Man kann den Roman als zwei Bücher in einem verstehen, wie Katharina Granzin in der „Frankfurter Rundschau“ richtig erkannte. Der Roman im Roman erzählt vom Verlust des eigenen Sohnes. Es ist ein Trauma, das der Autor ohne narrative Ummantelung durch den zweiten Roman literarisch nicht verarbeiten hätte können. Der Leser kann schmerzlich erahnen, wie schwer es sein muss, unter diesen Umständen überhaupt noch weiterzumachen. So gerät der Rahmenroman, eine Art Autobiographie Jan Faktors, auch zuweilen ins Stocken. Immer wieder werden Gedanken an den Sohn und an frühere Erlebnisse ins Bewusstsein gespült. Dies geschieht dann wortspielerisch, plätschernd, reich an Details und Anekdötchen, Flunkereien und Narreteien. Die eigentliche Autobiographie präsentiert sich dagegen eher wie eine nüchterne Beschreibung der äußeren Umstände, mit denen man gar nichts zu tun hat, weil sie einfach passieren.

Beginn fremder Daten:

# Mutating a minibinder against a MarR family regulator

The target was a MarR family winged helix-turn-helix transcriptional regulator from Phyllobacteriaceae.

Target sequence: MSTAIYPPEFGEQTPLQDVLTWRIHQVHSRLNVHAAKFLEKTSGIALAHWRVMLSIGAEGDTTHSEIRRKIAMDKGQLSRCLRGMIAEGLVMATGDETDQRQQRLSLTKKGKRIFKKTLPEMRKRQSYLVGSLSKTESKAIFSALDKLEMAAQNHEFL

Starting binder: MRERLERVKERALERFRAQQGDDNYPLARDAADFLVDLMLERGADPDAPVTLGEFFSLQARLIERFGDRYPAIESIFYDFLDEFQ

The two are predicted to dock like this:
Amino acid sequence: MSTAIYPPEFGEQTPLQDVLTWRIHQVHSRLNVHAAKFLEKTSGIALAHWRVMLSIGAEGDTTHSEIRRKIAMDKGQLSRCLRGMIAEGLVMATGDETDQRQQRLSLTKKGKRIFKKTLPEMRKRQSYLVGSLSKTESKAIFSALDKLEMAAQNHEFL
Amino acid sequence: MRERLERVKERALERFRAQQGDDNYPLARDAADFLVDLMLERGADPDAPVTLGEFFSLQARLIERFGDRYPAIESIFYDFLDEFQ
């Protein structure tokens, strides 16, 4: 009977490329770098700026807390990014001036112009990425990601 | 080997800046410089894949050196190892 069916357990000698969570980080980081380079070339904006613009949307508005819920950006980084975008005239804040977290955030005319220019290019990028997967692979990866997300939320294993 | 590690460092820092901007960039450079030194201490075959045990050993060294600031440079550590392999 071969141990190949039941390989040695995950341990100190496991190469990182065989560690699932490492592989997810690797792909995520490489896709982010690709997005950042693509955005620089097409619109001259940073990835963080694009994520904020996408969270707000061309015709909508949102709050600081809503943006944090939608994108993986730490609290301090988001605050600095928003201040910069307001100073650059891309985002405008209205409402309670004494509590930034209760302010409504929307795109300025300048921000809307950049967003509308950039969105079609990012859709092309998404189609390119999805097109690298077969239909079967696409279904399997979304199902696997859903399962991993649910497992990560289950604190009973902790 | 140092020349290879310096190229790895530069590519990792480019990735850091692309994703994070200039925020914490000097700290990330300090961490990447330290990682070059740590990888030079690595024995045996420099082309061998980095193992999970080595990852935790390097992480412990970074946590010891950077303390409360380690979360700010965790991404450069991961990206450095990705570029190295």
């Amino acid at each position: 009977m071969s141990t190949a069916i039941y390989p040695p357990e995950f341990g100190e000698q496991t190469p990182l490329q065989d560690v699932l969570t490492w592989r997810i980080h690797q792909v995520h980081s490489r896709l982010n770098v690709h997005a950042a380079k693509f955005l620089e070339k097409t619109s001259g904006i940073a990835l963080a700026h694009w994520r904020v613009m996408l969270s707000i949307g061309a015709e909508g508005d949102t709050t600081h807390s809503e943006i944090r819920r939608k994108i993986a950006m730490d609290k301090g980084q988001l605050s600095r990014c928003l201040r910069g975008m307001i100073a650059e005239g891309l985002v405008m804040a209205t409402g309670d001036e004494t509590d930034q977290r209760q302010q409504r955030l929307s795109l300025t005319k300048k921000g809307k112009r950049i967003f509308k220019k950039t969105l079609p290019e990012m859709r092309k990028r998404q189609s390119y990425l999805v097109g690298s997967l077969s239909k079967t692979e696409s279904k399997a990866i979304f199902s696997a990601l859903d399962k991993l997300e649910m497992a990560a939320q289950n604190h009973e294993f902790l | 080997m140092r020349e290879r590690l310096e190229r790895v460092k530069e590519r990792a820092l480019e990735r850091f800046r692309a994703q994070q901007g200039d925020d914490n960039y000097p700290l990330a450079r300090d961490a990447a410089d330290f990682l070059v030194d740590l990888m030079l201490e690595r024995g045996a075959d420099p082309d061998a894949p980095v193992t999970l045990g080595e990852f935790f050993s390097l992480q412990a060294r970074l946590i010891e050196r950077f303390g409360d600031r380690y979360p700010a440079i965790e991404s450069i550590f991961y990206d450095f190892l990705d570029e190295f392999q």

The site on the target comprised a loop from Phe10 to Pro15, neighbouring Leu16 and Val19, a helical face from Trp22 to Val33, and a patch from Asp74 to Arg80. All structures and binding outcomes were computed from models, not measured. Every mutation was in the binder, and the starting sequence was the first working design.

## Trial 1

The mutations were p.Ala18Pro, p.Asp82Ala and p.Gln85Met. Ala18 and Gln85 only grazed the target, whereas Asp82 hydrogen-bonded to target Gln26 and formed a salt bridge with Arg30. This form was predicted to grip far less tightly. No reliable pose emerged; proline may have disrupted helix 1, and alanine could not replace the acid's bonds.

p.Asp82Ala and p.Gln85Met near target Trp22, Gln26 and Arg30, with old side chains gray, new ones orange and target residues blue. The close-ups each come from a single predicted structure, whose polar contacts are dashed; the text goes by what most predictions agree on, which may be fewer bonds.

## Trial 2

Das Kaputte als Markenzeichen des Sozialismus

Offenbar war das Kaputte symptomatisch für den Sozialismus. Nach der Lektüre des Buches hat man jedenfalls diesen Eindruck. Denn die Geschichte des Trottels, der zugleich der Autor Jan Faktor ist, beginnt in Prag nach dem sowjetischen Einmarsch. Hier beginnt der Ich-Erzähler mit einem Informatik- bzw. EDV-Studium, hält aber nicht lange durch. Er arbeitet dann in einem „Büro für Lügenstatistiken“ als Programmierer. Dann fährt er Armeebrötchen aus. Und er macht erste Liebeserfahrungen, unter anderem mit einer „Teutonenhorde“, also einer Gruppe junger DDR-Bürger, zu der auch seine spätere Frau gehört.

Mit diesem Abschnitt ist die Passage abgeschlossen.